» Exercise aim:
In the material below, find each line with the word "beside" and copy it.

» Records for the task:
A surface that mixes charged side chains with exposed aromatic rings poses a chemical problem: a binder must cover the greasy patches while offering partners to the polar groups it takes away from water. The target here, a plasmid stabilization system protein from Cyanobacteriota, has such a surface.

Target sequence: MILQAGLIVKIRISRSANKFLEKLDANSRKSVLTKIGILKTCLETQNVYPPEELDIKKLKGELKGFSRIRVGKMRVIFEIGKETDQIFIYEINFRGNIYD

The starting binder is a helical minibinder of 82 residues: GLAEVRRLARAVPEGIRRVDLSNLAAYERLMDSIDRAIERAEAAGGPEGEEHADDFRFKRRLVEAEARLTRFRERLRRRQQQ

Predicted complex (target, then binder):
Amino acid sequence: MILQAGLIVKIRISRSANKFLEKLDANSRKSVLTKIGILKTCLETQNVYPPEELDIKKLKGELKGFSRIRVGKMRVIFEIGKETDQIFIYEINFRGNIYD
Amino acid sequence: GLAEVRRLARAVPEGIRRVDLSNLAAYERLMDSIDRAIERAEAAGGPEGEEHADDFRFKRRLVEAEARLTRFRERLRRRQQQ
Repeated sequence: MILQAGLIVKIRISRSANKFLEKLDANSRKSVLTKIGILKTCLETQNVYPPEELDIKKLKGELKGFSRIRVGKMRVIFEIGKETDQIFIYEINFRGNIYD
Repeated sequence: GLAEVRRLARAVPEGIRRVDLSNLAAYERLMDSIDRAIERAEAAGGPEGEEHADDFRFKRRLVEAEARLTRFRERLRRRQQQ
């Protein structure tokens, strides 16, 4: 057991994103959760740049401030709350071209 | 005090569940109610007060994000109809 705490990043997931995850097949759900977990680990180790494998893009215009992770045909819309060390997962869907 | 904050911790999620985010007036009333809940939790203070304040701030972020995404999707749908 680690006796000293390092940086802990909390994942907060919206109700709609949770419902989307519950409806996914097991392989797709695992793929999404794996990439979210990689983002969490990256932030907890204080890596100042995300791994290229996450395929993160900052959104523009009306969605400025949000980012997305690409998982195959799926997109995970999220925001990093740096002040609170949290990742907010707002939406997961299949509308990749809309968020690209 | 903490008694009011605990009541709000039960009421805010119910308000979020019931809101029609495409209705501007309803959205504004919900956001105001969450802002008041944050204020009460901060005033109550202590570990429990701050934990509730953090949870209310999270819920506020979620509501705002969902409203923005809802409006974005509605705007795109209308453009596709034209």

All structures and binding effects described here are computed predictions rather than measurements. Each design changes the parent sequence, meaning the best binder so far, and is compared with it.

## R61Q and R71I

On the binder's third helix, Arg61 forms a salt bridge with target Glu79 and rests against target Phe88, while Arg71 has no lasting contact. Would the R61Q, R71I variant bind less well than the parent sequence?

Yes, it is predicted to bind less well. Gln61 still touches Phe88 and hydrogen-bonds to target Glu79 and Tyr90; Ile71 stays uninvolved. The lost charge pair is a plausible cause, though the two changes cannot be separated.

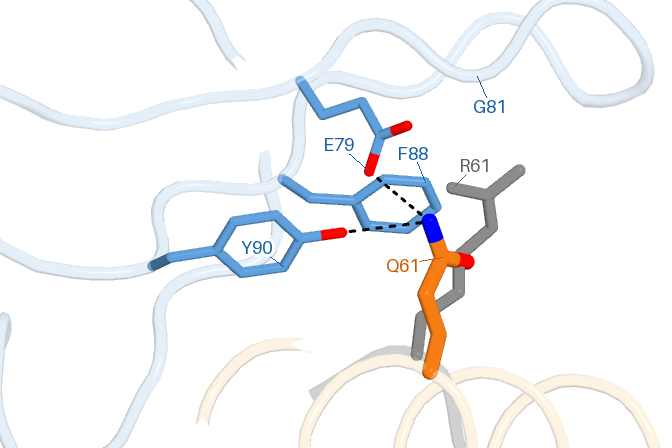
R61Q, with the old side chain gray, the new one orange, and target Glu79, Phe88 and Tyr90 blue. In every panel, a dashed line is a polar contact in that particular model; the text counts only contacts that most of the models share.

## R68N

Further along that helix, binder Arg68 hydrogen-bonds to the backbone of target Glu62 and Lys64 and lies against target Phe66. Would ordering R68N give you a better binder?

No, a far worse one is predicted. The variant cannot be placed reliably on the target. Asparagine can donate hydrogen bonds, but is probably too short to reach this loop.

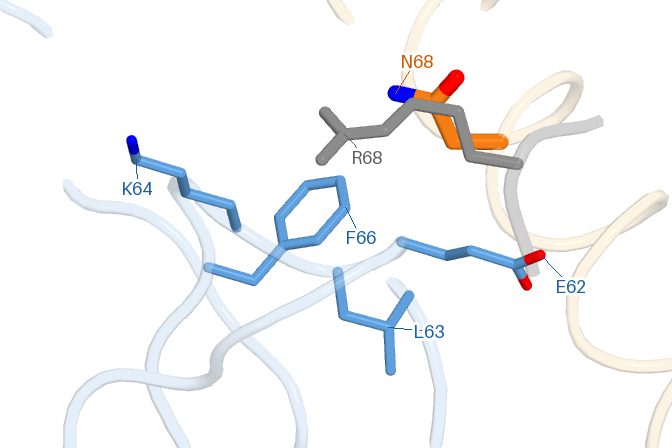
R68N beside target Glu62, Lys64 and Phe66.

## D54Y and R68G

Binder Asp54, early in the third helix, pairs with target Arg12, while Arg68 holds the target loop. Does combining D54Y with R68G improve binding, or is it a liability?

---

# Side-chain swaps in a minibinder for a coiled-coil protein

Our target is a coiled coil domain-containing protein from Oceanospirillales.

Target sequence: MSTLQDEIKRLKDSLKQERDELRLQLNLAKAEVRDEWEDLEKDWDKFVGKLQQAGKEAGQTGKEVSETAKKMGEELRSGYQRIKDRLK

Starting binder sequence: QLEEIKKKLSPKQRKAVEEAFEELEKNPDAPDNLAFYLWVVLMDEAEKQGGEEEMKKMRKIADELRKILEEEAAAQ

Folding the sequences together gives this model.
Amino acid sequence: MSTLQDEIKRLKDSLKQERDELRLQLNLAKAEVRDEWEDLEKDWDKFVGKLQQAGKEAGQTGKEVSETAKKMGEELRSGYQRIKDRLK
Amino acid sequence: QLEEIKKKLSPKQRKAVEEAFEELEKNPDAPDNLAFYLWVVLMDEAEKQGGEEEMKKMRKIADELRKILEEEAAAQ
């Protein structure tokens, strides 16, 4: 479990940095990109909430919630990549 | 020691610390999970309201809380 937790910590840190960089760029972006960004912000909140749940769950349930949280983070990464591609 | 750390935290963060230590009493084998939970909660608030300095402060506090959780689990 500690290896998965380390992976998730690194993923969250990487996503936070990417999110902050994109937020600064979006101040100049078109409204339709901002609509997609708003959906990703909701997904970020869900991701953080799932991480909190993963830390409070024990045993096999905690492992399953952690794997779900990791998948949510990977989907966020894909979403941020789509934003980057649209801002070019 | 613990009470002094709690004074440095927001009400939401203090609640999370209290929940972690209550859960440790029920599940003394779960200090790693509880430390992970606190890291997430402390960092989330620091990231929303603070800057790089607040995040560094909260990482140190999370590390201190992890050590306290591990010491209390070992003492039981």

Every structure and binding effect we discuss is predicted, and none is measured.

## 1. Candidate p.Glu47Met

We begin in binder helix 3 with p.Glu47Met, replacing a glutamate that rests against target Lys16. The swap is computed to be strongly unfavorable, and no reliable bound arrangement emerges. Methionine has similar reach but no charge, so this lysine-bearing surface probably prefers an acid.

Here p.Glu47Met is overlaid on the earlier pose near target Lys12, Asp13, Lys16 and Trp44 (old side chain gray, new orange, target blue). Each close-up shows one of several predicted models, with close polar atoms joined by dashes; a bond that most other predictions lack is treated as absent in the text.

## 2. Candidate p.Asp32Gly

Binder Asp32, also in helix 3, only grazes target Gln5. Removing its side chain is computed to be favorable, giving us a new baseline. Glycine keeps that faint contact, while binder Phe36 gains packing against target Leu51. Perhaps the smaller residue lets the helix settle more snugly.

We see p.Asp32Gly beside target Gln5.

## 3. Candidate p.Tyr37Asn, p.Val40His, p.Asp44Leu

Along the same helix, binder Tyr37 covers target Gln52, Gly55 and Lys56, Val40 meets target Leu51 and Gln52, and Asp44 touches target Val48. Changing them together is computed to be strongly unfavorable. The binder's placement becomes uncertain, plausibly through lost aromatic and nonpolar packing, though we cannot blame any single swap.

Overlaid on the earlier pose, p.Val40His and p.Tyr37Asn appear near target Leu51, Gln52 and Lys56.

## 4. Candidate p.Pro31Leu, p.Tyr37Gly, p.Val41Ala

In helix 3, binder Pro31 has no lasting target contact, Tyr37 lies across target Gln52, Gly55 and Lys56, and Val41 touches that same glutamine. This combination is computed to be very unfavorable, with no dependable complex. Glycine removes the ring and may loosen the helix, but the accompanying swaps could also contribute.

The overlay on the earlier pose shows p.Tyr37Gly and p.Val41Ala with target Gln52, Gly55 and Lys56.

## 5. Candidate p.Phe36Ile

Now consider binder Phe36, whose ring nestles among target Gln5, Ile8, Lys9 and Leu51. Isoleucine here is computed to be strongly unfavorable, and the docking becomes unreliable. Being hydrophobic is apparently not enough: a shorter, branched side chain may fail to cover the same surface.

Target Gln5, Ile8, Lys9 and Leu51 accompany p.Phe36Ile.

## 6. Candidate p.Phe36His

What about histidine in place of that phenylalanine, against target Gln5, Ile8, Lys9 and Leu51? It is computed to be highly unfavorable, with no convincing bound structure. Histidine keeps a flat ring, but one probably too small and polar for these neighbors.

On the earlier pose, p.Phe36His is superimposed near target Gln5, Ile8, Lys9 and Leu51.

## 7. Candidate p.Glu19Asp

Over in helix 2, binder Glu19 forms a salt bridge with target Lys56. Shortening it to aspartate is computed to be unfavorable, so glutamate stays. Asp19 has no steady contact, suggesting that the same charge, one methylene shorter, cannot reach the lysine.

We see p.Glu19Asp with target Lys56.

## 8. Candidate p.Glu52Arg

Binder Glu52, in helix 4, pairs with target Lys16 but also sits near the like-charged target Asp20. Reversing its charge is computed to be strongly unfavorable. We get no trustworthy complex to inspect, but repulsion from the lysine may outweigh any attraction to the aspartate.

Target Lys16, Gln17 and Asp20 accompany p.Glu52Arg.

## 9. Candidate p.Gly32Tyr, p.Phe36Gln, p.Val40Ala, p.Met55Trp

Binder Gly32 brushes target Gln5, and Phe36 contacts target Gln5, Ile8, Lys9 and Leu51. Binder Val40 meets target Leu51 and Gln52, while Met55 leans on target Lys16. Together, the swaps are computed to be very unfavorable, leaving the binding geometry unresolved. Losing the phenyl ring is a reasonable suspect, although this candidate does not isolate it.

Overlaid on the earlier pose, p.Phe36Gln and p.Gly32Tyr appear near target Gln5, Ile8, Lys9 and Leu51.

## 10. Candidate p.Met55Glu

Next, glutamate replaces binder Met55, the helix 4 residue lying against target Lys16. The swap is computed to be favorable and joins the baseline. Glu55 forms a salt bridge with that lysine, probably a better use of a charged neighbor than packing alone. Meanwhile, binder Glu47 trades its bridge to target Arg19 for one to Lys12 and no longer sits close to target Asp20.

» Worked solution:
R68N beside target Glu62, Lys64 and Phe66.
We see p.Asp32Gly beside target Gln5.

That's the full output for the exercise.